La danza de la lluvia
Llevamos ya varios días de primavera que ha venido cargada de lluvia, ese elemento líquido que cae del cielo en forma de constantes gotas. Nunca llueve a gusto de todos. Llueve ahora, en Semana Santa. Y llueve en los ojos de los cofrades que no pueden sacar su paso.
La lluvia, por lo general, en mi tierra, nos encuentra desacostumbrados por los largos meses de sequía que la anteceden. Tanto es así, que se nos olvida cómo caminar debajo de ella. O quizás, nunca hemos sabido cantar bajo la lluvia en una ciudad tan seca como Granada.
Las bajas temperaturas, cuando ya nos sobraba la rebeca, el ambiente húmedo, tras el lengüetazo seco de la Sierra, los innumerables charcos, después de pisar las desérticas calles, nos sorprenden como la visita de alienígenas.
Los coches, a los que antes nos acercábamos como toreros, ahora nos salpican sin compasión. De una vez a otra no nos acordamos que hay losetas sueltas en las aceras, rellenas de agua que salta, que son bombas de relojería para quien las pise.
Y entre otras cosas, el paraguas.

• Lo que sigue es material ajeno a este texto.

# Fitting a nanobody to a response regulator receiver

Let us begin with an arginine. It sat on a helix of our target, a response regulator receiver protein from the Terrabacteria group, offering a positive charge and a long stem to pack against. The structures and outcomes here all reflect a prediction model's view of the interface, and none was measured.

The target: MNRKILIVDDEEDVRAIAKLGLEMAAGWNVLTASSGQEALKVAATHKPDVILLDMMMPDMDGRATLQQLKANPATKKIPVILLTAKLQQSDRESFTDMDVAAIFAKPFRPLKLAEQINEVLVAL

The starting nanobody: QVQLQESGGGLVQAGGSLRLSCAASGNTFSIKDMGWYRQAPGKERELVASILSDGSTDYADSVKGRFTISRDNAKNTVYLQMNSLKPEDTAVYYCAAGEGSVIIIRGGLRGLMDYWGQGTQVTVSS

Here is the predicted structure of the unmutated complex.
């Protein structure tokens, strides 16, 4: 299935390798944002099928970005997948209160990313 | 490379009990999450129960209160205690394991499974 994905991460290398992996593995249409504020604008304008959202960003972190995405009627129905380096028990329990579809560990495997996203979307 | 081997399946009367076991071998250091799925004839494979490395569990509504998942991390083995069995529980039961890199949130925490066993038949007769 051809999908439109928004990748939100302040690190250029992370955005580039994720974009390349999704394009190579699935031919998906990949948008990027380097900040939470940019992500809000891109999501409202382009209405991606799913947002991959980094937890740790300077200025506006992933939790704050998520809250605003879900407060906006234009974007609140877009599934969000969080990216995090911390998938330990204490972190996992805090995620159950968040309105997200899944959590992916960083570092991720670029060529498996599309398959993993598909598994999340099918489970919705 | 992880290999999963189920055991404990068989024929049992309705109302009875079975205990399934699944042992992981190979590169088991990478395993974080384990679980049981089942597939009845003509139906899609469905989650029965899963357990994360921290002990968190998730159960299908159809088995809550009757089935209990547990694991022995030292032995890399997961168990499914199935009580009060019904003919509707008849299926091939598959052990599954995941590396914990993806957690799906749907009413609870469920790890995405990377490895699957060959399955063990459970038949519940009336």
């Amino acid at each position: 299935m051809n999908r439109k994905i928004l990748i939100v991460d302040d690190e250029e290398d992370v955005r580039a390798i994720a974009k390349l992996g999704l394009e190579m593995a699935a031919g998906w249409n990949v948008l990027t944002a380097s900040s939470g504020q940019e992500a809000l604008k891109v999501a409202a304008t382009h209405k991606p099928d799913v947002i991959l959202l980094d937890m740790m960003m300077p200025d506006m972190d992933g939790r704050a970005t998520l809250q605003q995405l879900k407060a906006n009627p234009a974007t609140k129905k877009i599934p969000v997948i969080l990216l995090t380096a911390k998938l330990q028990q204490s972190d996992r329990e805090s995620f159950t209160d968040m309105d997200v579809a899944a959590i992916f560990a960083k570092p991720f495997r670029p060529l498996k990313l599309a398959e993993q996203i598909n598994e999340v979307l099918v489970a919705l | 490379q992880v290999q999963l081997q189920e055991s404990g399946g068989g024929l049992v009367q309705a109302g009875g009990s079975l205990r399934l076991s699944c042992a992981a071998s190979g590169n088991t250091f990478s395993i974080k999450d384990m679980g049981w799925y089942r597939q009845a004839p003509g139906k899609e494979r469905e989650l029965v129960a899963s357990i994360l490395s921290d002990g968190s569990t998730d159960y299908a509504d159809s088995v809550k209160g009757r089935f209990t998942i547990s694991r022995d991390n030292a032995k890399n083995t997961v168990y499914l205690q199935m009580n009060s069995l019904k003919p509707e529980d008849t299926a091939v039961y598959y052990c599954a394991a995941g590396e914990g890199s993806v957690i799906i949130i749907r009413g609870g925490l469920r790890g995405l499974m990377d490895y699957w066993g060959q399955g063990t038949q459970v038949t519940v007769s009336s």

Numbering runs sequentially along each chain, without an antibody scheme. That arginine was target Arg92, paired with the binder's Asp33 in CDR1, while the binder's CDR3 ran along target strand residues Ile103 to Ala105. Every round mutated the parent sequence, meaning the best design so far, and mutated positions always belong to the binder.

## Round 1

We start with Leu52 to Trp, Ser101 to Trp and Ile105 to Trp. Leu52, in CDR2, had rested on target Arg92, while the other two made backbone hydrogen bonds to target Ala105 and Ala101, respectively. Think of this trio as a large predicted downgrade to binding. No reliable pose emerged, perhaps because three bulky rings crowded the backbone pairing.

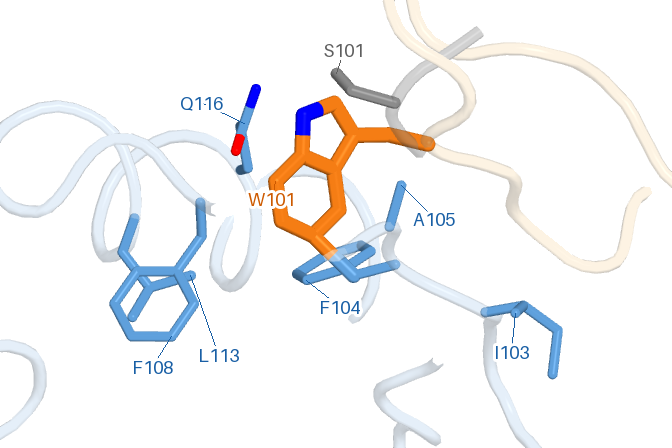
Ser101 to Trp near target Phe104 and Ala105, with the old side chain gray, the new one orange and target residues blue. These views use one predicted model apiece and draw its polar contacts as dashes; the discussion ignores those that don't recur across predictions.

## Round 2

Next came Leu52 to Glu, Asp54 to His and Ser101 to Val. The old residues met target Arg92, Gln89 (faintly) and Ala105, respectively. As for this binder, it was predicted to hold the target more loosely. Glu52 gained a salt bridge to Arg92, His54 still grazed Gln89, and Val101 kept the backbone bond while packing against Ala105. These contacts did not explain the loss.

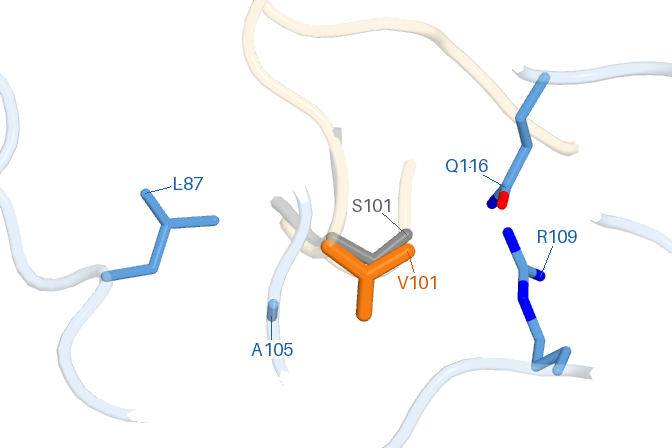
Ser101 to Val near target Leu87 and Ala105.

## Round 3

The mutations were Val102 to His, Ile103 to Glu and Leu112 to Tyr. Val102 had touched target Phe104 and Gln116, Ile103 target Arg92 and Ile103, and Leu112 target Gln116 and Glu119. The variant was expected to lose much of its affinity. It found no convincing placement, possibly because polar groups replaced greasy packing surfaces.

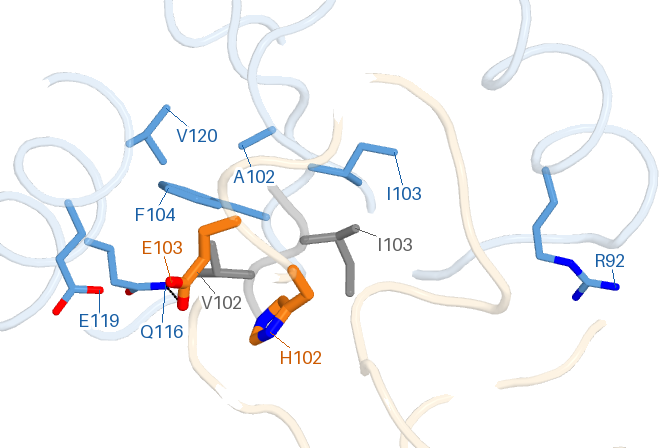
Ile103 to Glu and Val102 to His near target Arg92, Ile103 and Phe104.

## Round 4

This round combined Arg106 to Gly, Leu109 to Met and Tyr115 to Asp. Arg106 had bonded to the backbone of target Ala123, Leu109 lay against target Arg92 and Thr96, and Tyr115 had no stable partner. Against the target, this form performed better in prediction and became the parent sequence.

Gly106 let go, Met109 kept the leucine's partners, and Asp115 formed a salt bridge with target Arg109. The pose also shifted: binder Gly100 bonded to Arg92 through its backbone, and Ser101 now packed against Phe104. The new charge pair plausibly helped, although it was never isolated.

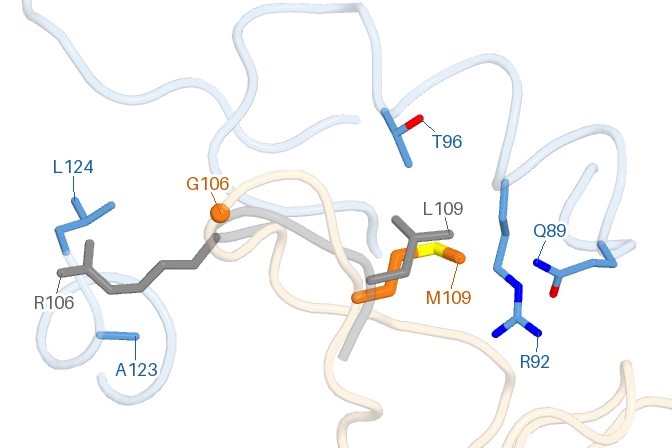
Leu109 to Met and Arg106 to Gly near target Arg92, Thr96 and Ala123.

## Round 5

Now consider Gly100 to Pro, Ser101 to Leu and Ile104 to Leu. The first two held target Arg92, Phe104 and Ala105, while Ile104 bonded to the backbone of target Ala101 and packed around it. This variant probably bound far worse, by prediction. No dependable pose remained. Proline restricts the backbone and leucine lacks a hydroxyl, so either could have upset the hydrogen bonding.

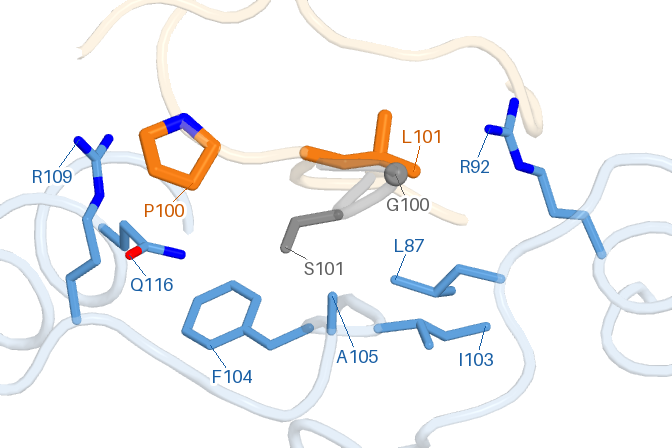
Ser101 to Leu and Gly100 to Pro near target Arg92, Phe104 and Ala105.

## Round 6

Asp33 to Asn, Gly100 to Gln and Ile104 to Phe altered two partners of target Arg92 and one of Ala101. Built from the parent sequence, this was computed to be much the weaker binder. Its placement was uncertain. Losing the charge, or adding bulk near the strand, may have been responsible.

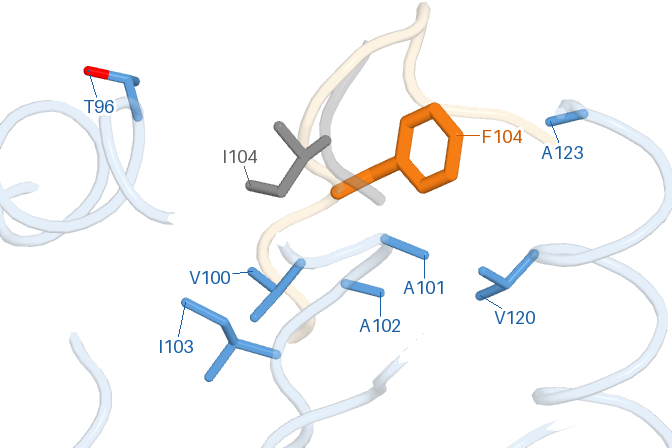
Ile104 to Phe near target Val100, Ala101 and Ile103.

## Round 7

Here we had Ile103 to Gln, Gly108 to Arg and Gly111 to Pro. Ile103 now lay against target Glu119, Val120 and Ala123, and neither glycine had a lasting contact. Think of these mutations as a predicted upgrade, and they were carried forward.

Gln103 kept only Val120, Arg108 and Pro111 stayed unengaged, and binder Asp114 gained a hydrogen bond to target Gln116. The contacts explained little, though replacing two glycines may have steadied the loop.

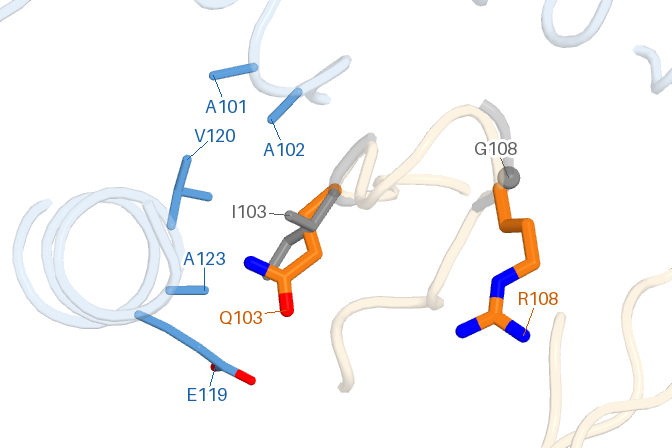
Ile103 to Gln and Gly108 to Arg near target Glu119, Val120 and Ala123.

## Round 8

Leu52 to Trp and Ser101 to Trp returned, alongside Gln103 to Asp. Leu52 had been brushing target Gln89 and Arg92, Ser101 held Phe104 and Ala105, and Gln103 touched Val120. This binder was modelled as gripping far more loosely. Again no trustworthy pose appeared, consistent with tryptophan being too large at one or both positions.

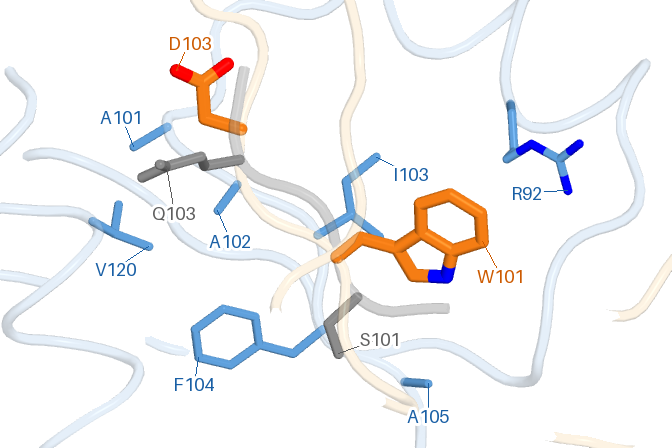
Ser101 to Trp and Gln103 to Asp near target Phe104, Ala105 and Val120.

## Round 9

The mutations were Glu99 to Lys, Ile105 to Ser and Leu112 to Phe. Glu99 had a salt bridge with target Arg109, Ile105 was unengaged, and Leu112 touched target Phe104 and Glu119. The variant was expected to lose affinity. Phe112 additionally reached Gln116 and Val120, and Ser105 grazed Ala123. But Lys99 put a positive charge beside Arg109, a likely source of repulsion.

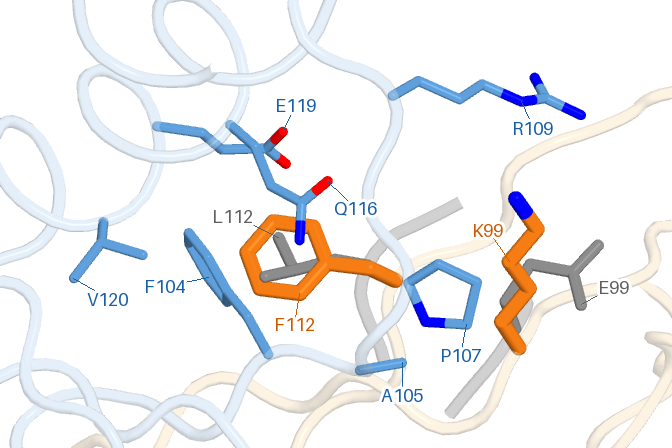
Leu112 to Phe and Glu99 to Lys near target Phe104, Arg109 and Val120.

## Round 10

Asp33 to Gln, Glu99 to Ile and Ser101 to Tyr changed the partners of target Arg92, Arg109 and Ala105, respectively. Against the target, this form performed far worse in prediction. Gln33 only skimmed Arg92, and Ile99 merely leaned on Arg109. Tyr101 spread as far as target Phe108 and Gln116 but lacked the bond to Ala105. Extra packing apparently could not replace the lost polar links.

Sí, el paraguas, eso que venden los nigerianos por las esquinas. Cerrado, decía Unamuno es de una elegancia completa. Pero su utilidad sólo se encuentra cuando está abierto. A veces un paraguas sin lluvia, cerrado y en la mano, pasa a ser algo ridículo.
Se deberían dar unos carnets especiales para portar paraguas. Las normas más elementales de levantar el brazo cuando se nos cruza otro paraguas más bajito, ceder las marquesinas, lo cubierto, a los peatones sin protección, cuidar de las gotas que resbalan por sus varillas... parece que se nos ha olvidado.
De cualquier forma -propongo-, podíamos salir descubiertos a la calle y disfrutar del agua que tanto se ha hecho esperar. Granada, debería dedicar un día a la lluvia, el primer día del año pasado por agua, y salir todos a mojarnos. Y chapotear alegres como Gene Kelly.